Tell us about your first Harlem experience.

Not my first but my most memorable experience–three years ago at a church (I wish I could remember the name of the church!) I read several poems from my book Breach at an event about Katrina. It was a wonderful evening, full of readings and live music. The sense of community in the room was amazing.

What was it like to grow up as a poet’s daughter, and then become a poet yourself? Do you ever give each other advice?

A gift, really, to be my father Peter Cooley’s daughter. Not only did I never have to defend poetry as a valid career path or a way of life but also my dad and I have always shared our work. He is a merciless critic!

What is it like now to be the poet mother?  

That is interesting too–my daughters love writing and reading (though not poetry). They have enriched and invigorated my work and changed my entire relationship to time. I have much less time to do my own work, with my children and my full-time job, but I think that’s actually made me a better writer.

 

Write a Love Note to Camellia Grill

By Nicole Cooley

 

Hundreds of post-it notes stuck on the windows—

 

Dear Camellia Grill, I can’t bear the thought of you not being here.  Dear

Streetcar, gone, that shuddered down the Avenue.  Dear Neutral Ground, effaced.

 

Last Meal at Camellia 18 days pre-K: potato, onion and cheese omelette,

pecan waffle, chocolate freeze.  Dear dead bleached grass.  Dear leaf-

 

choked gutters.  Dear Drainage Pumps.  Late night here drunk and LOVED it.

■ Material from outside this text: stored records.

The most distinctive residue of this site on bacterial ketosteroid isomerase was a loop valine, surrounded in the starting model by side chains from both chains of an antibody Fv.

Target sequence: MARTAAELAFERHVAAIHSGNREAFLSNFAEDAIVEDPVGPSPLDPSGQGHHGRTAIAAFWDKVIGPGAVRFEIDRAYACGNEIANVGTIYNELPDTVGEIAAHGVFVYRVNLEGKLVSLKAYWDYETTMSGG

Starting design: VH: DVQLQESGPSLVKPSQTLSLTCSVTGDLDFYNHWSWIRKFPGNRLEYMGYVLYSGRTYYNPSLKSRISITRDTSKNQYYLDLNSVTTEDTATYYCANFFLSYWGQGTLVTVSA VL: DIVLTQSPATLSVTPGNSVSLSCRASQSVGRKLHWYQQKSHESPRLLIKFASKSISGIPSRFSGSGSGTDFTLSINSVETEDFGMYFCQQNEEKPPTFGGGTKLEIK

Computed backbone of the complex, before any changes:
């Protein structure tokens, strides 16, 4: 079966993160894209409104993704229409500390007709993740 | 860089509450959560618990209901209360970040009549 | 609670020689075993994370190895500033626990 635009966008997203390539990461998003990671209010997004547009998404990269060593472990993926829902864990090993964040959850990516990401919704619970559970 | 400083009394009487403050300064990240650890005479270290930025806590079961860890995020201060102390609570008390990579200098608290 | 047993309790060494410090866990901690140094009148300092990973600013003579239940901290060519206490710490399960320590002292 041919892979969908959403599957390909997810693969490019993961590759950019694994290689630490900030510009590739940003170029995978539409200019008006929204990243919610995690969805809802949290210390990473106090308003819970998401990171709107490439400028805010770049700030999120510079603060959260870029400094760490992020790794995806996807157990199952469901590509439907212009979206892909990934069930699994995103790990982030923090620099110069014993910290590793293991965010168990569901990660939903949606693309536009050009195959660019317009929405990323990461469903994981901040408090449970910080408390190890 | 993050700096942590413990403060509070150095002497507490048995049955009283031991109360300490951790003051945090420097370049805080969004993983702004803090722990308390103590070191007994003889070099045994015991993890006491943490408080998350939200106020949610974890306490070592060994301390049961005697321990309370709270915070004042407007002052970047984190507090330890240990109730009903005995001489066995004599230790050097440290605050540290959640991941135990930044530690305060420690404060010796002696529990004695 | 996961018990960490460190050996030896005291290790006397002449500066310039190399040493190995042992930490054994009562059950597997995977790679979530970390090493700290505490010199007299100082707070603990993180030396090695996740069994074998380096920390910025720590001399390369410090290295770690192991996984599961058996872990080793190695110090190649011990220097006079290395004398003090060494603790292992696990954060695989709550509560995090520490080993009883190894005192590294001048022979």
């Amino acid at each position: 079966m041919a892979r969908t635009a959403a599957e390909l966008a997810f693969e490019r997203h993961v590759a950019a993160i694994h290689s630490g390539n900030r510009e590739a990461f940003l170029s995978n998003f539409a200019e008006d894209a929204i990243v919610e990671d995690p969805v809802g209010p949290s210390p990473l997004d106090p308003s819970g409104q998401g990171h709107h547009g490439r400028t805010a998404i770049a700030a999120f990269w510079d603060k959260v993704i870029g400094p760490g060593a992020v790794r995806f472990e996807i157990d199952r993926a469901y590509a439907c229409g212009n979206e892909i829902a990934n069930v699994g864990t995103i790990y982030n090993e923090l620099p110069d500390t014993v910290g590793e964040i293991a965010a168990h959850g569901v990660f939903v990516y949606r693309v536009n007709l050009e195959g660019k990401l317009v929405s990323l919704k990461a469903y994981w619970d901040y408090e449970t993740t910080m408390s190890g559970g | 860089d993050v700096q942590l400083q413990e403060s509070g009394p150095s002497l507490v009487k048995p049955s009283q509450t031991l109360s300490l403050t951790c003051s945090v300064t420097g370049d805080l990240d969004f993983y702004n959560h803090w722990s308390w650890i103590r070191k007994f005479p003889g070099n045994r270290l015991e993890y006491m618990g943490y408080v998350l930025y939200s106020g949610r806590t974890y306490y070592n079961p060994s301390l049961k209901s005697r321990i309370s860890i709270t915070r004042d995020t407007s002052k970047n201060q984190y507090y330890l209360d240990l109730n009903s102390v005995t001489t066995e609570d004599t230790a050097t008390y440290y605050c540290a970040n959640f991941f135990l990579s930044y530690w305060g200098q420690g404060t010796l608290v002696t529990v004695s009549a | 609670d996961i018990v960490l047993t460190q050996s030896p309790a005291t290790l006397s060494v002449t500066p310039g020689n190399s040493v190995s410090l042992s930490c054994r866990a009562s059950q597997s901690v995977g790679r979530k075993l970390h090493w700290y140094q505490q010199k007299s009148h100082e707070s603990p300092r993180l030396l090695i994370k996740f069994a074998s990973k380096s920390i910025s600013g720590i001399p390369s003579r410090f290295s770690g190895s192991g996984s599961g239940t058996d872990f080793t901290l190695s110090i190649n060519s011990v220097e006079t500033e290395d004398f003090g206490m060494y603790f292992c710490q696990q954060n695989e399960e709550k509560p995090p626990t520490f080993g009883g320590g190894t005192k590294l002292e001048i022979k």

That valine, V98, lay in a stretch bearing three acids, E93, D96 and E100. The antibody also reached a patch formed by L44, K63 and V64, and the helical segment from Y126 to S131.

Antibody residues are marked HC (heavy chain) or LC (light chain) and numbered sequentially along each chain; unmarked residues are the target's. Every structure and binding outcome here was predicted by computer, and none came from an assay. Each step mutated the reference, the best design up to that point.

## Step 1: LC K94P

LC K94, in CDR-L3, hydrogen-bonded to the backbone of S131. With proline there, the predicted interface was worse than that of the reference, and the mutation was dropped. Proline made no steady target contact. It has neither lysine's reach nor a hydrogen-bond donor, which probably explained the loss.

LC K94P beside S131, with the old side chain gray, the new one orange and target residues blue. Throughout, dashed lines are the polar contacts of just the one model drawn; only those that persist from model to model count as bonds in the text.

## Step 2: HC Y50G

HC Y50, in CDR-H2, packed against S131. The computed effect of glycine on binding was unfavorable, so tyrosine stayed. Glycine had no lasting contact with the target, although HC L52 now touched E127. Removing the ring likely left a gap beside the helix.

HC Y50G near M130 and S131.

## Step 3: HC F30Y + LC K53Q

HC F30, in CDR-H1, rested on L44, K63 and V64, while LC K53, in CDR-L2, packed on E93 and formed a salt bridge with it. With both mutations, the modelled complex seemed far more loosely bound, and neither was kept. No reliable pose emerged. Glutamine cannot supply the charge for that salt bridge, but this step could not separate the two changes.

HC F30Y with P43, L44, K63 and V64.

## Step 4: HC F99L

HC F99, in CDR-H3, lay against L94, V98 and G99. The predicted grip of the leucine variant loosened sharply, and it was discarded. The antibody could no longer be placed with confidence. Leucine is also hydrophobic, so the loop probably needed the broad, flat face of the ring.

Dear Levee.  Dear Rusted Barge.  Dear Rope Swing.Your milkshakes bring all the boys.

 

So many of us grew up eating here.  We need you to open to feel more normal.

Dear Empty Grill.  Dear Freeze Machine.  Dear Jar of Marmalade.  Dear Phone Book

 

split and open on a table.  My parents dated here and I dated here.

Dear Chrome and Glass.  Dear Counter, sparkled Linoleum.  Dear Girl

 

I once was, smoking at that counter, writing boys names on a napkin.

New Orleans has lost Schwegmanns, K+B, McKenzies.  It can’t take another

 

New Orleans establishment to be gone forever.  Dear Wind that Distills

the empty city.  I will come every day with 100 people.  Dear Damage.

 

I had my first date here.  We got married.  Come home!  Dear Forgotten.

I’m going to stay hungry 4-ever.  Dear Girl I once was.  Dear Lost City.

 

Dear Girl Now Standing at the Window, reading: I’m pregnant!  Come back!